I guess I feel like when you make vows they mean something. If we never reconcile or I end up giving up on that notion, I want to be able to walk away knowing I tried all I could and there wasn’t anything else I could do
Everyone on HS understands that vows mean something. In my case, doesn't matter if we reconcile.....he cannot change what I promised and it is very very clear to me and always has been.
There is a movie called "Fireproof". It is a Christian movie about a marriage in trouble. When I watched it many years ago I thought it was hookey.....but one thing stood out for me..."you never leave your partner behind in a fire".

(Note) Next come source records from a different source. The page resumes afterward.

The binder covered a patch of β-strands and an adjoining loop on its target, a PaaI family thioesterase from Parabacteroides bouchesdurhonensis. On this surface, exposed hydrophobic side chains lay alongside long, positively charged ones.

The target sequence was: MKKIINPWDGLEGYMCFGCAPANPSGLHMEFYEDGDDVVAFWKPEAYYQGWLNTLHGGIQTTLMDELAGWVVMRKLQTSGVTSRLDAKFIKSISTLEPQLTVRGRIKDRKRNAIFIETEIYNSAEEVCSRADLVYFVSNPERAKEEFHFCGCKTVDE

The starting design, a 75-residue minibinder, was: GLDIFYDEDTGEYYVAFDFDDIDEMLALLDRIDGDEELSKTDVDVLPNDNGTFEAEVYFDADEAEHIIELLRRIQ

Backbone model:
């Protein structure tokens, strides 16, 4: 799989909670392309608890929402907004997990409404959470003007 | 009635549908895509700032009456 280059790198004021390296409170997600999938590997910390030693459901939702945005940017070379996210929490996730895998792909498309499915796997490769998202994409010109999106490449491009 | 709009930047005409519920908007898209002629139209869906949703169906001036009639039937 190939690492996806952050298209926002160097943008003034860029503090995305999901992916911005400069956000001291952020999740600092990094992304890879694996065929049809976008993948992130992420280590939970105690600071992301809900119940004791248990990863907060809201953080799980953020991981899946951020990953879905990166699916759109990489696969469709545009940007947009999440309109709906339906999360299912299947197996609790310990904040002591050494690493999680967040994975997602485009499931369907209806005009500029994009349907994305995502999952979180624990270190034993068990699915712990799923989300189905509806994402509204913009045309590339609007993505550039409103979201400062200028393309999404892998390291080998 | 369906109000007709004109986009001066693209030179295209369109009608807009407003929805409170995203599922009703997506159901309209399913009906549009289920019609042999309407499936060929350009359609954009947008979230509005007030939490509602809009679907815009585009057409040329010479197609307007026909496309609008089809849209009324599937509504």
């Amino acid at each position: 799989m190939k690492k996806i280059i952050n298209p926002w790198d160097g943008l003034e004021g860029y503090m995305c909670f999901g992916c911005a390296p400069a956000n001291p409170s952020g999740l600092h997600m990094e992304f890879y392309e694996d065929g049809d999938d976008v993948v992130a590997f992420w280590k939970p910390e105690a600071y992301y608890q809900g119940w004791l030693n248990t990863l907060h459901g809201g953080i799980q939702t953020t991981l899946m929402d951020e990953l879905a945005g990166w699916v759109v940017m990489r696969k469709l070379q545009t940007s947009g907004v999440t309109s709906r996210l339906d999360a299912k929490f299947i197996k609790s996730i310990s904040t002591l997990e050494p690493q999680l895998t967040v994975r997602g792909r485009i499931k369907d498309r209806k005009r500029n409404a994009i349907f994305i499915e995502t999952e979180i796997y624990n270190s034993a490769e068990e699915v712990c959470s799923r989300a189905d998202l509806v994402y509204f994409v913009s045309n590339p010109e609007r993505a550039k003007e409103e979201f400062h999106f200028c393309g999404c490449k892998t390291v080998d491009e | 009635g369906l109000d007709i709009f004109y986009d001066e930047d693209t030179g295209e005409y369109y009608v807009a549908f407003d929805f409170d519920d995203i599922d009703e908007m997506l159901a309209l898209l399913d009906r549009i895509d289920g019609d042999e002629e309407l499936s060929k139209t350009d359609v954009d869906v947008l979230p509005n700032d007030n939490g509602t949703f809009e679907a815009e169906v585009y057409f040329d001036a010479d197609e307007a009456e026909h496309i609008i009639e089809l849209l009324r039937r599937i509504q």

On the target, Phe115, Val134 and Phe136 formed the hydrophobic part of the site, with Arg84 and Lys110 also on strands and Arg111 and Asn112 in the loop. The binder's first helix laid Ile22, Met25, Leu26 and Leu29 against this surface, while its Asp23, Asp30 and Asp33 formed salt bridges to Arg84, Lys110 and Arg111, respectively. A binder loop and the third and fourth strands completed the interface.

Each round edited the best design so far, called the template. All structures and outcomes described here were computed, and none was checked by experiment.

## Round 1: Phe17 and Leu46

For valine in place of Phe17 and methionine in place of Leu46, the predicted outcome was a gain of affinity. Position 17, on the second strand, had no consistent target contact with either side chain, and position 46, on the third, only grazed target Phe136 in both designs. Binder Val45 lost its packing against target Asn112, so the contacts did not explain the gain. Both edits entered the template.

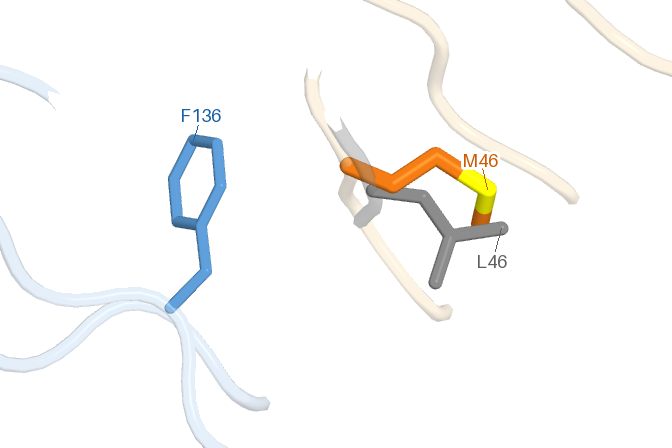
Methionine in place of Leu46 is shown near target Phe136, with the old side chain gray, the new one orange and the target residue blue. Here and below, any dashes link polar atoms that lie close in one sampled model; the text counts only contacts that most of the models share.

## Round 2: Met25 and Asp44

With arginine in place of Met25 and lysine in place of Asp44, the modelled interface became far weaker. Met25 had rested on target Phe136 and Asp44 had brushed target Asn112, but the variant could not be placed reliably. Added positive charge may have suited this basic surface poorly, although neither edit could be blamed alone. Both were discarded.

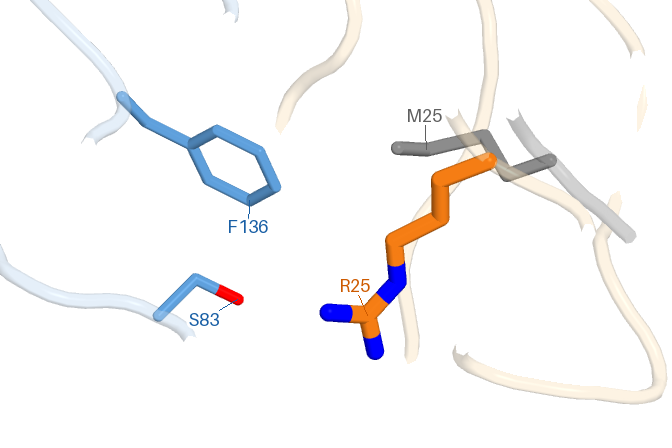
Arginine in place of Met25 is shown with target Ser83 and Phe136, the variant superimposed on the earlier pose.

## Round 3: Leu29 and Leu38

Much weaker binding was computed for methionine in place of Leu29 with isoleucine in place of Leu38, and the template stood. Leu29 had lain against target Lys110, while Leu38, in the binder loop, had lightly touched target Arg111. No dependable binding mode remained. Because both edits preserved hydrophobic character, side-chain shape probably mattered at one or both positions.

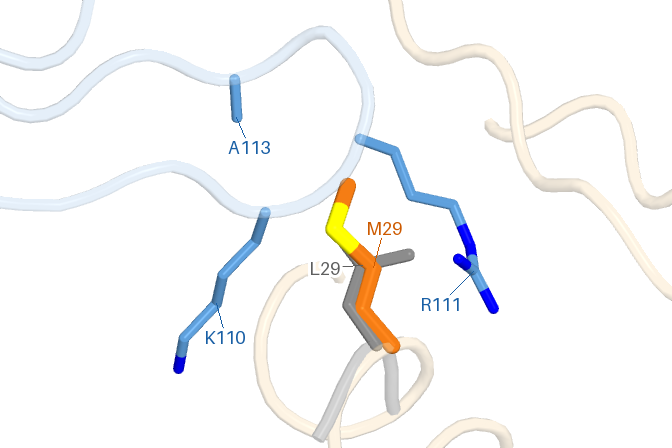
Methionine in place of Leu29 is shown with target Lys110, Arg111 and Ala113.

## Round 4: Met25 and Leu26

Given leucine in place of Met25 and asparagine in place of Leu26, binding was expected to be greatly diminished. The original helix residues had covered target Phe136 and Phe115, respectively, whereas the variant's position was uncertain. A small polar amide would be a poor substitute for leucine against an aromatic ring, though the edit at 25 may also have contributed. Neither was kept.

This is my belief, was what I was brought up to believe, was what my faith tells me, what God tells me. I am a minority on HS and I think some find me annoying. However, the growing that we do, if we listen to our inner voice, will lead us to what we must do to stay healthy and well.
For me, it made no difference when I had contact with him and when I didn't have contact with him. It is possible to detach and still have contact and that is how I live, 12 years later.
There is nothing I would change about showing him that he is loved. That is a grace that has been given to me, to be able to be at peace with this, even though it took many years to get here.
Each of us will find our way through. You are doing well and try not to be hurrying through the healing process. It is layers and layers of grief that we must process and will cause other losses as sell to come to the surface.